HDMI Ethernet Channel, also known as HEC, was first unveiled in the HDMI 1.4b specifications. HEC allows devices enabled with Ethernet 

to share an internet connection. It merges the traits of an Ethernet cable within the HDMI cable, thus eliminating the necessity 

for a separate Ethernet cable. Notable examples of devices that can utilize HEC to hook up to the internet include Xbox 360 and Roku. 

This function was introduced in Version 1.4.

Dynamic HDR, or High Dynamic Range, is accomplished by transmitting supplementary information alongside the video signal. 

This extra information instructs the TV or monitor on how to properly showcase the content. Compared to the Standard Dynamic Range (SDR), 

HDR results in increased brightness, improved contrast, and superior color precision.

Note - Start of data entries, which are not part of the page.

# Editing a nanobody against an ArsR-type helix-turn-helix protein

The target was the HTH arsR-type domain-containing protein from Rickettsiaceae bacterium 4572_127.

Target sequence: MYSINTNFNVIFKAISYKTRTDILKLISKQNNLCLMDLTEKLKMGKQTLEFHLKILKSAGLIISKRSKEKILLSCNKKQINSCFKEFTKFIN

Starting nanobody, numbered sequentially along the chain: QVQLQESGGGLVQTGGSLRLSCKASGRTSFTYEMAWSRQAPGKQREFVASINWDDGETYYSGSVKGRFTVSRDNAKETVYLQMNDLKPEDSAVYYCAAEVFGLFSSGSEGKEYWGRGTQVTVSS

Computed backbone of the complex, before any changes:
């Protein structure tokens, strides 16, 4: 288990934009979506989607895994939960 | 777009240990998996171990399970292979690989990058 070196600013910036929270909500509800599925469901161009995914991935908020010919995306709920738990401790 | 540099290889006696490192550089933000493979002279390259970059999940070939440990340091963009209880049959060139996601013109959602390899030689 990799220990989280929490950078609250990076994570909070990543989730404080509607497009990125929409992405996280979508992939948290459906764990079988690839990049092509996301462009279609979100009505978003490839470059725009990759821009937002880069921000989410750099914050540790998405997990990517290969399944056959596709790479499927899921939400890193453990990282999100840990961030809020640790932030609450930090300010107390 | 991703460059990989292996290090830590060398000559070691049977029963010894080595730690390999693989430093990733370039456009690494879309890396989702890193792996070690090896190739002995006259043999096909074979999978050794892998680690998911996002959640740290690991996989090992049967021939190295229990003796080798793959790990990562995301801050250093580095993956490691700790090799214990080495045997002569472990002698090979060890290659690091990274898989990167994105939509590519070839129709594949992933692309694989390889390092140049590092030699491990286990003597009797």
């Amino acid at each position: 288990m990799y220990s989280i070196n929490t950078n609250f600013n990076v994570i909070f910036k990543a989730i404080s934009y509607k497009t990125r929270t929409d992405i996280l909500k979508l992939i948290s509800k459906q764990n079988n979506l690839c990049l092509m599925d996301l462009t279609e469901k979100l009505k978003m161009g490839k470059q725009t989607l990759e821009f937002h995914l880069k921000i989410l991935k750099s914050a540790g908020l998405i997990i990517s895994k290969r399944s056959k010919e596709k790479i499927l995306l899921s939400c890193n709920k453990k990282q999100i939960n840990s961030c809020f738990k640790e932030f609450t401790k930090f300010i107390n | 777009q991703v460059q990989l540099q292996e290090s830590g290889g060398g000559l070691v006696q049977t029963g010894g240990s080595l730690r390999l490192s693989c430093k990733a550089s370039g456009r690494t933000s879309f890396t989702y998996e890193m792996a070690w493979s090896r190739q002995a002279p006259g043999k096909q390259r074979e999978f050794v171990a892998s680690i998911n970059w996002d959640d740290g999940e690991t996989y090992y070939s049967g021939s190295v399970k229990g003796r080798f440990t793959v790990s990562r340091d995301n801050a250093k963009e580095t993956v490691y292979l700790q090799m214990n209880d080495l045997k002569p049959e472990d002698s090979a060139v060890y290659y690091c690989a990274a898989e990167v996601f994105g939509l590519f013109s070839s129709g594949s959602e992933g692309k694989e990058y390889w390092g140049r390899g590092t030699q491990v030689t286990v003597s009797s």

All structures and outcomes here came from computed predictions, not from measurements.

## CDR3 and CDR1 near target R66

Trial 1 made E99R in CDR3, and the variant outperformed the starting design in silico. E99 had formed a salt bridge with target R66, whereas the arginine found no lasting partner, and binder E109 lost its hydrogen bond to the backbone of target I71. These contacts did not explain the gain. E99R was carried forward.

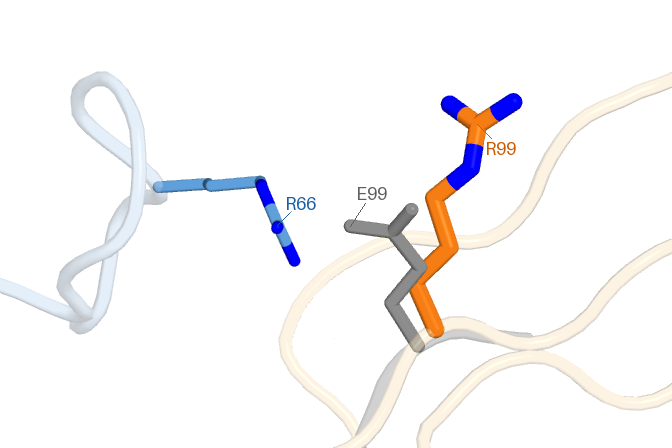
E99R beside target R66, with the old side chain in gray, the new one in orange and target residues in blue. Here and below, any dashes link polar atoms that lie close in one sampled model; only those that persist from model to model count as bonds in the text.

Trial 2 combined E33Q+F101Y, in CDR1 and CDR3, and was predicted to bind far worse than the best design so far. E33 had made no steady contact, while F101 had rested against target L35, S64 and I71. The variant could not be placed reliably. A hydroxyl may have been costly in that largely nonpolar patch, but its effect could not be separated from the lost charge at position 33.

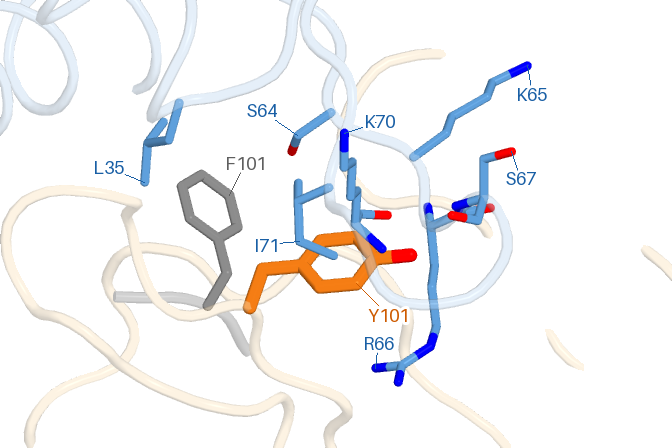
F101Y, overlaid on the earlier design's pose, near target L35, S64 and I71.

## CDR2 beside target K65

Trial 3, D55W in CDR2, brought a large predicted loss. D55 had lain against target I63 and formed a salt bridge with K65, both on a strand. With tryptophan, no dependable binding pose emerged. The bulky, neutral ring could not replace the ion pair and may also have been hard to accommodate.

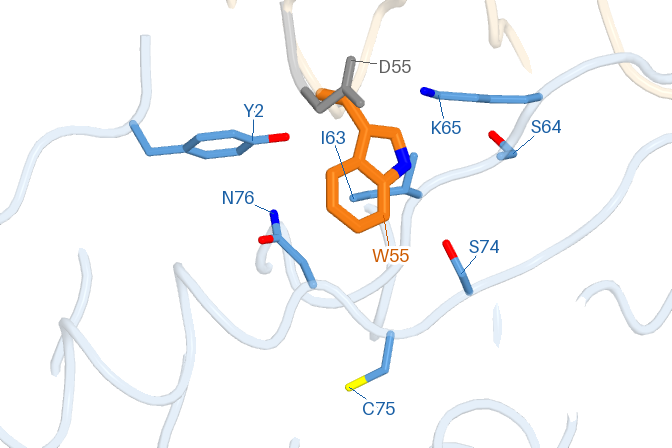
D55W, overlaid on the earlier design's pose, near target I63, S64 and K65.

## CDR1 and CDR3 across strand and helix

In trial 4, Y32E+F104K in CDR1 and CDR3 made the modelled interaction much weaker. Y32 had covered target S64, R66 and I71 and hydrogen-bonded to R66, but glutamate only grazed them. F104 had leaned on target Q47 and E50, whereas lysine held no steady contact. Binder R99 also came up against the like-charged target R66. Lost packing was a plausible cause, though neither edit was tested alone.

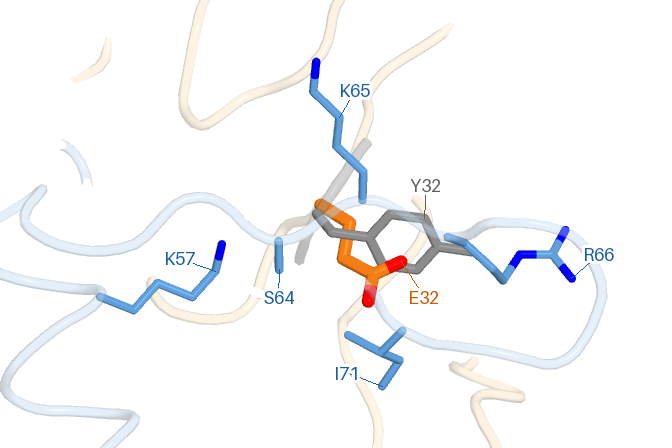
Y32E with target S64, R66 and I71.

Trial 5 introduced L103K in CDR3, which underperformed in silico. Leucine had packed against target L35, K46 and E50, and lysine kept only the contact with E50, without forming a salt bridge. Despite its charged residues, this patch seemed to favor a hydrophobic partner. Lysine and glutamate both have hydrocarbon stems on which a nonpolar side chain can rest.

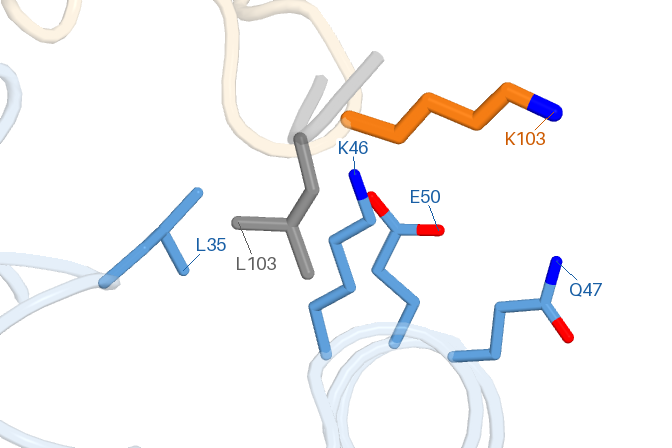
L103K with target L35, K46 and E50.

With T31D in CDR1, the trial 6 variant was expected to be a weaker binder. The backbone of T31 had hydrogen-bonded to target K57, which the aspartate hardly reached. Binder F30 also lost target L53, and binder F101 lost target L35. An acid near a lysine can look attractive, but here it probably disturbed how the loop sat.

The term "Dynamic" in Dynamic HDR refers to the ability 

to adjust the HDR on a scene-by-scene (or frame-by-frame for advanced TVs) basis.

Enhanced Audio Return Channel, abbreviated as eARC, emerged with the HDMI 2.1 release. It offers increased-quality audio bandwidth and speed support. 

To utilize eARC, you need an HDMI cable with a high speed and Ethernet capability or an Ultra High-Speed HDMI cable. 

eARC doesn't offer backward compatibility with ARC, however, certain products do offer support for both eARC and ARC functionalities. 

This feature was introduced in Version 2.1.

Display Stream Compression, or DSC, operates within HDMI, which uses uncompressed audio and video. 

As the resolution, color depth, and frame rate increase, an increasing number of bits must be transmitted until it hits the bandwidth capacity. 

After reaching this point, the only methods to transmit additional bits are either expanding the transmission lanes within the cable or compressing the signal itself.

With HDMI 2.1, support for Display Stream Compression (DSC) 1.2a was ushered in, enabling visually lossless compression for ultra-high definition (UHD) video. 

Utilizing DSC, an HDMI 2.1 cable can handle a maximum compressed bandwidth of up to 128 Gbps. 

This is ample for 10K resolution, though it will likely take a while before devices requiring such significant bandwidth become commercially accessible.